Jaws of Darkness
- Author: Harry Turtledove
- Cover artist: Bob Eggleton
- Language: English
- Series: Darkness
- Genre: Fantasy
- Publisher: Tor Books
- Publication date: 2003
- Publication place: United States
- Media type: Print
- Preceded by: Rulers of the Darkness
- Followed by: Out of the Darkness

= Jaws of Darkness =

2003 novel by Harry Turtledove

Jaws of Darkness (2003) by Harry Turtledove is the fifth book in the Darkness series.

==Plot summary==
Habakkuk, a dragon carrier carved out of an iceberg, is introduced, with Leino serving on board her. Vanai has been thrown into Eoforwic's Kaunian Quarter, and later escapes during an Unkerlanter bombing raid, and is found by Ealstan who had disguised himself as an Algarvian. Krasta has sex with Valnu and Lurcanio in the same day and gets pregnant from one of them but is not sure which.
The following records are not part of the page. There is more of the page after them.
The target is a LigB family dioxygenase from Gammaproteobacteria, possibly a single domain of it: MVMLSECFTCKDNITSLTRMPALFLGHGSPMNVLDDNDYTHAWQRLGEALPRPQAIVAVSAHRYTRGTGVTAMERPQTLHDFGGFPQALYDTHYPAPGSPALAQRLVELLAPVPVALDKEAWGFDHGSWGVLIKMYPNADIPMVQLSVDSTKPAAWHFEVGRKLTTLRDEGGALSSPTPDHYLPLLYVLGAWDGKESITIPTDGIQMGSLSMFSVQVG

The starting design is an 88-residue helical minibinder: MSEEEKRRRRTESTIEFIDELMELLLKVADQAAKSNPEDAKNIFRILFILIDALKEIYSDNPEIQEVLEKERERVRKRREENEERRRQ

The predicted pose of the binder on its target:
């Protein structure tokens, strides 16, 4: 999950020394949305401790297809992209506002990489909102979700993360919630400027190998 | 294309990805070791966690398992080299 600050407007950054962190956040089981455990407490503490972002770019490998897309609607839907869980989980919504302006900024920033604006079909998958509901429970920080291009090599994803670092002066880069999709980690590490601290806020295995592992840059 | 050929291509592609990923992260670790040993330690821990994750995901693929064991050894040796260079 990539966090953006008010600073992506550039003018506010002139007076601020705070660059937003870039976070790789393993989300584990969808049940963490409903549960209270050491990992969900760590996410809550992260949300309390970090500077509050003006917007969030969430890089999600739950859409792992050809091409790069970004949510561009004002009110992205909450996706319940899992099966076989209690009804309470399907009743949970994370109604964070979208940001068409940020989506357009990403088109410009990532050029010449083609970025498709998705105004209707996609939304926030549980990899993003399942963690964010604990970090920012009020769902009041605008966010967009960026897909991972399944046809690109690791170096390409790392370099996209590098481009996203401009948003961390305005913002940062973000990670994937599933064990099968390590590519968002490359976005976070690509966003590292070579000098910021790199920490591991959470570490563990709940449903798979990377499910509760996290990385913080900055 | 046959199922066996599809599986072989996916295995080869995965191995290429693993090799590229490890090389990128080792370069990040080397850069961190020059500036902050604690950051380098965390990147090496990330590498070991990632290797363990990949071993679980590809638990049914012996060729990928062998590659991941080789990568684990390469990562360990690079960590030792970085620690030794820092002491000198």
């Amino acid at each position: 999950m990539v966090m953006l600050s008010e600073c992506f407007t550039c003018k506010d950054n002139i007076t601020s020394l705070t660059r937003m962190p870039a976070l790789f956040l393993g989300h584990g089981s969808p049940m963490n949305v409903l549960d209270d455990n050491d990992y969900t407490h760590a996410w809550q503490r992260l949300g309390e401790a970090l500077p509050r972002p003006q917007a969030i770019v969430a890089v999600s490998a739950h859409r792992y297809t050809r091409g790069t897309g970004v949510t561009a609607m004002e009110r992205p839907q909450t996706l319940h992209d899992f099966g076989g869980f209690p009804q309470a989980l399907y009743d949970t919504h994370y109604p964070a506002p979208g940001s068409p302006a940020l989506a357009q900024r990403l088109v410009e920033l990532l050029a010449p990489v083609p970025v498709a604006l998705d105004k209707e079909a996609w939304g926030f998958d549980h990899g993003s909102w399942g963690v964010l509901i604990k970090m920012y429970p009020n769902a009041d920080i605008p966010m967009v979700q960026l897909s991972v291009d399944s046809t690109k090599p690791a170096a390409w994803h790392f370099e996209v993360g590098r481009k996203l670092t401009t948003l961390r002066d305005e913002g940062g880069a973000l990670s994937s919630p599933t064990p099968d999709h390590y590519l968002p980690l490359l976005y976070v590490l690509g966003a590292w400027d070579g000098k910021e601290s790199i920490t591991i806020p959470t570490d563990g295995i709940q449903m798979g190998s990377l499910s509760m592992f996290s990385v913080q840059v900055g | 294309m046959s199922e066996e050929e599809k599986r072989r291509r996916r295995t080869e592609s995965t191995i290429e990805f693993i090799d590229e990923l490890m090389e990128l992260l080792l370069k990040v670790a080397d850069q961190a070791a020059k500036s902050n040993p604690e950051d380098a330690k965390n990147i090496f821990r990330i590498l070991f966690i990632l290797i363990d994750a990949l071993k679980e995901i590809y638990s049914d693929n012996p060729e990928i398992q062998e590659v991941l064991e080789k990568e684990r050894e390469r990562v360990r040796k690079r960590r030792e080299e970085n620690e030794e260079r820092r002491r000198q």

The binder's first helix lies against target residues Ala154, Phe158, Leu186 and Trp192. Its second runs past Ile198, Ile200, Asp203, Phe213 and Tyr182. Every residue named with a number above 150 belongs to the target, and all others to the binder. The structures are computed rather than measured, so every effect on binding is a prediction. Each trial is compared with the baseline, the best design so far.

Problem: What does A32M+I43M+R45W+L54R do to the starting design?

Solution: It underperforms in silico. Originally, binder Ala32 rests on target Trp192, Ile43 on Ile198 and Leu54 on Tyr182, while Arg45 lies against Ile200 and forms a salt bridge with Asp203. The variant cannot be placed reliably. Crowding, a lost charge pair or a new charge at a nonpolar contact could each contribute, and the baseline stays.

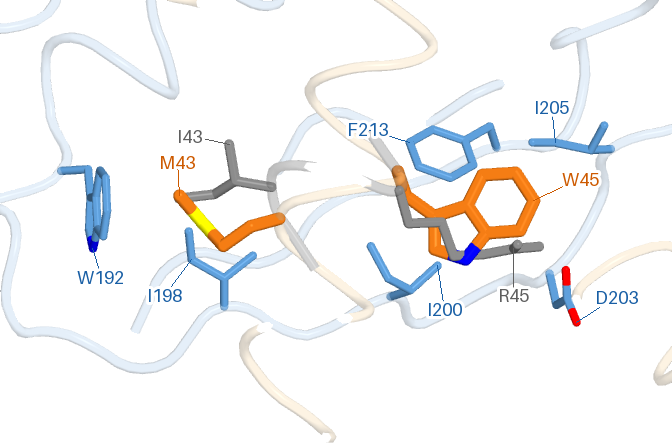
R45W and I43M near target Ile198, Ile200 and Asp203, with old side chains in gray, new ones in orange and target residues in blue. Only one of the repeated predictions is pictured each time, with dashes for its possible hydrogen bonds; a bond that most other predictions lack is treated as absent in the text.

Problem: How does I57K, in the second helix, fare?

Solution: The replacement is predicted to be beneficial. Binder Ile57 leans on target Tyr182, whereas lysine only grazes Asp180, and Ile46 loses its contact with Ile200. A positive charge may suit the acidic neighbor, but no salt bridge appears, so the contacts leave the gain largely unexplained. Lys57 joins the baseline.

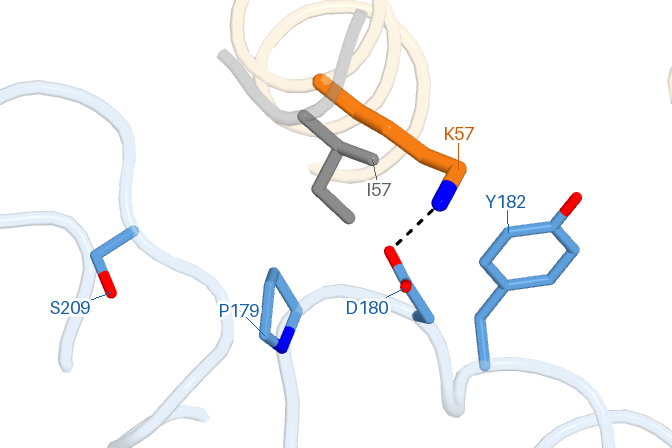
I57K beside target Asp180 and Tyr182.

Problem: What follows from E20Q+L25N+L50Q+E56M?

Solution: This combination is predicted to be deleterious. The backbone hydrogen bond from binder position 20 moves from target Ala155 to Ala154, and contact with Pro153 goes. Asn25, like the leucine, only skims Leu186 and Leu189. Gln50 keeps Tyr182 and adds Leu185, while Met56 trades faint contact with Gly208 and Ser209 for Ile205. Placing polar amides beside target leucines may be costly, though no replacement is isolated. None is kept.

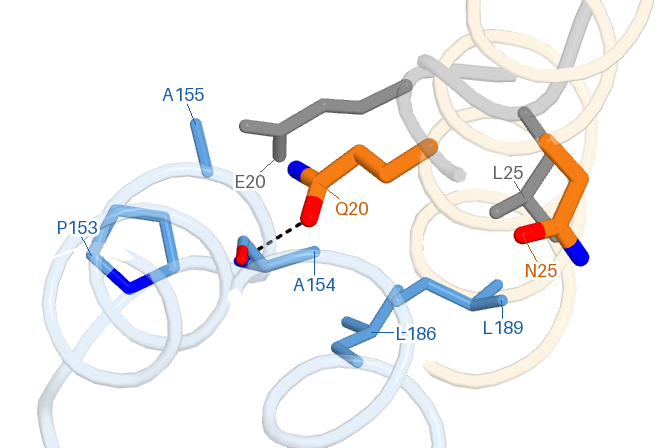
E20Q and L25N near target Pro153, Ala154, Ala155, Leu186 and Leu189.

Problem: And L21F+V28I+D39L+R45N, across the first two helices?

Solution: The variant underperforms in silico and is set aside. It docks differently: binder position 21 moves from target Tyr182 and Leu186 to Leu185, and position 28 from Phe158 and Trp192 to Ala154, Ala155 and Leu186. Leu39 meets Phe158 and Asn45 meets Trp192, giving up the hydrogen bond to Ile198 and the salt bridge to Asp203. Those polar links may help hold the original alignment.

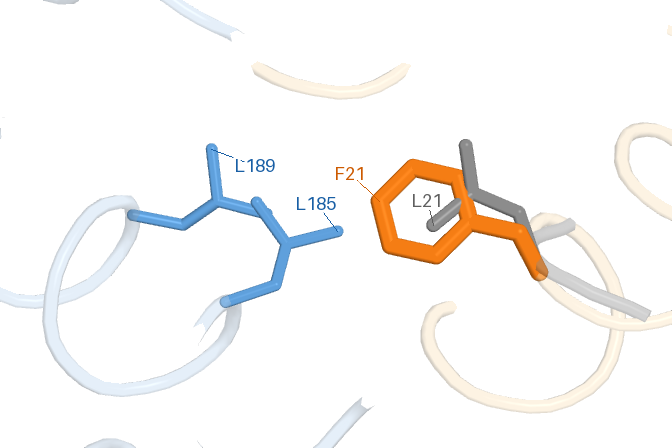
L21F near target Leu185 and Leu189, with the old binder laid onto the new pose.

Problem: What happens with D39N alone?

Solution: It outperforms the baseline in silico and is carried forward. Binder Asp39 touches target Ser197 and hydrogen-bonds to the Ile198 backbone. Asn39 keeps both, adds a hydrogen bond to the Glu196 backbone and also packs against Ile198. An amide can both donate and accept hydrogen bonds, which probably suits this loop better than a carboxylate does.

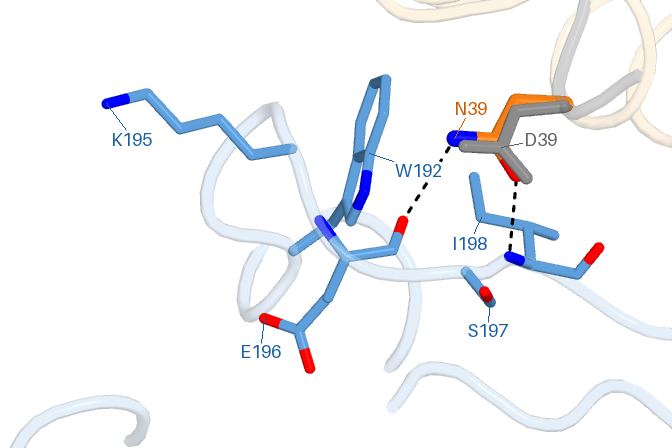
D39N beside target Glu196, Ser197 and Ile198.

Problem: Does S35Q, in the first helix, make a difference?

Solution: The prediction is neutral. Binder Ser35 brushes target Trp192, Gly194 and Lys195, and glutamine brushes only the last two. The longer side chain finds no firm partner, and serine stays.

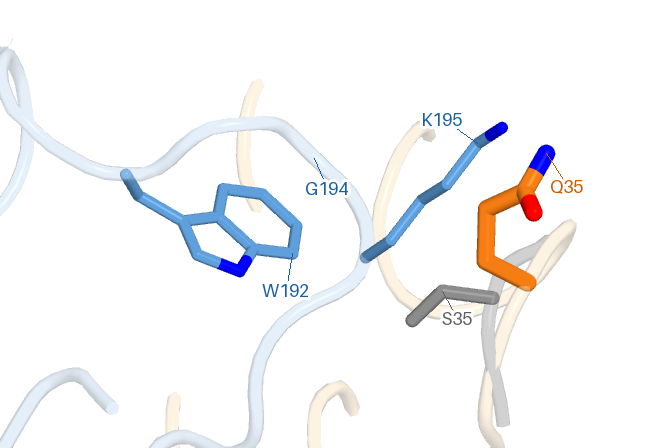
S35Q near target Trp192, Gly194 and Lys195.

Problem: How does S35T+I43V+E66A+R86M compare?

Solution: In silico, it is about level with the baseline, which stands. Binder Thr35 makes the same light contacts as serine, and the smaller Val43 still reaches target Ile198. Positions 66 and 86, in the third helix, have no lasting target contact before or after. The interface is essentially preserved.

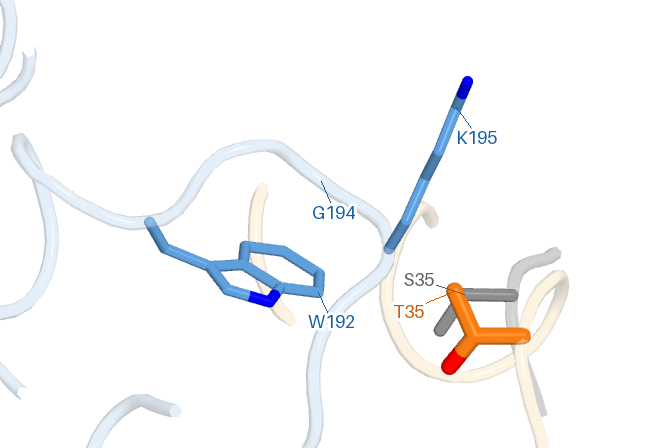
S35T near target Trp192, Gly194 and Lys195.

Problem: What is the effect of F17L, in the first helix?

Algarve invents "guided eggs". Istvan and his friends are captured on Becsehely by Kuusamans and taken to Obuda. Valmierans finally allowed to fight for Algarve as invasion looms and troop shortages worsen. Kuusamans and Lagoans fool the Algarvians by massing ships and troops on the strait across from Valmiera, and pretending to send a fleet eastward toward Gyongyos, but instead using the latter fleet to invade Jelgava. At this time, Unkerlant launches a massive offensive which sweeps the Algarvians out of northern Unkerlant and back into Forthweg to the Twegen River, while consolidating their hold on Grelz. The Eoforwic Uprising starts when Unkerlanter armies are well into Forthweg. Unkerlant launches major offensive against Zuwayza, forcing it to surrender with severe conditions, although it keeps its independence. Yanina switches over to Unkerlant's side as soon as the fighting crosses its borders. Sidroc's mixed regiment has to do a fighting retreat through Yanina. The Algarvians abandon and withdraw from Valmiera, enabling Skarnu to return home. Algarvians pushed out of most of Jelgava. Istvan's regiment sacrifices itself to vainly attack the Kuusaman occupation on Obuda, although Istvan and Kun escape by inducing diarrhea. Eoforwic Uprising suppressed by Algarvians, although Unkerlanters have not made more than a halfhearted attempt to cross the Twegen.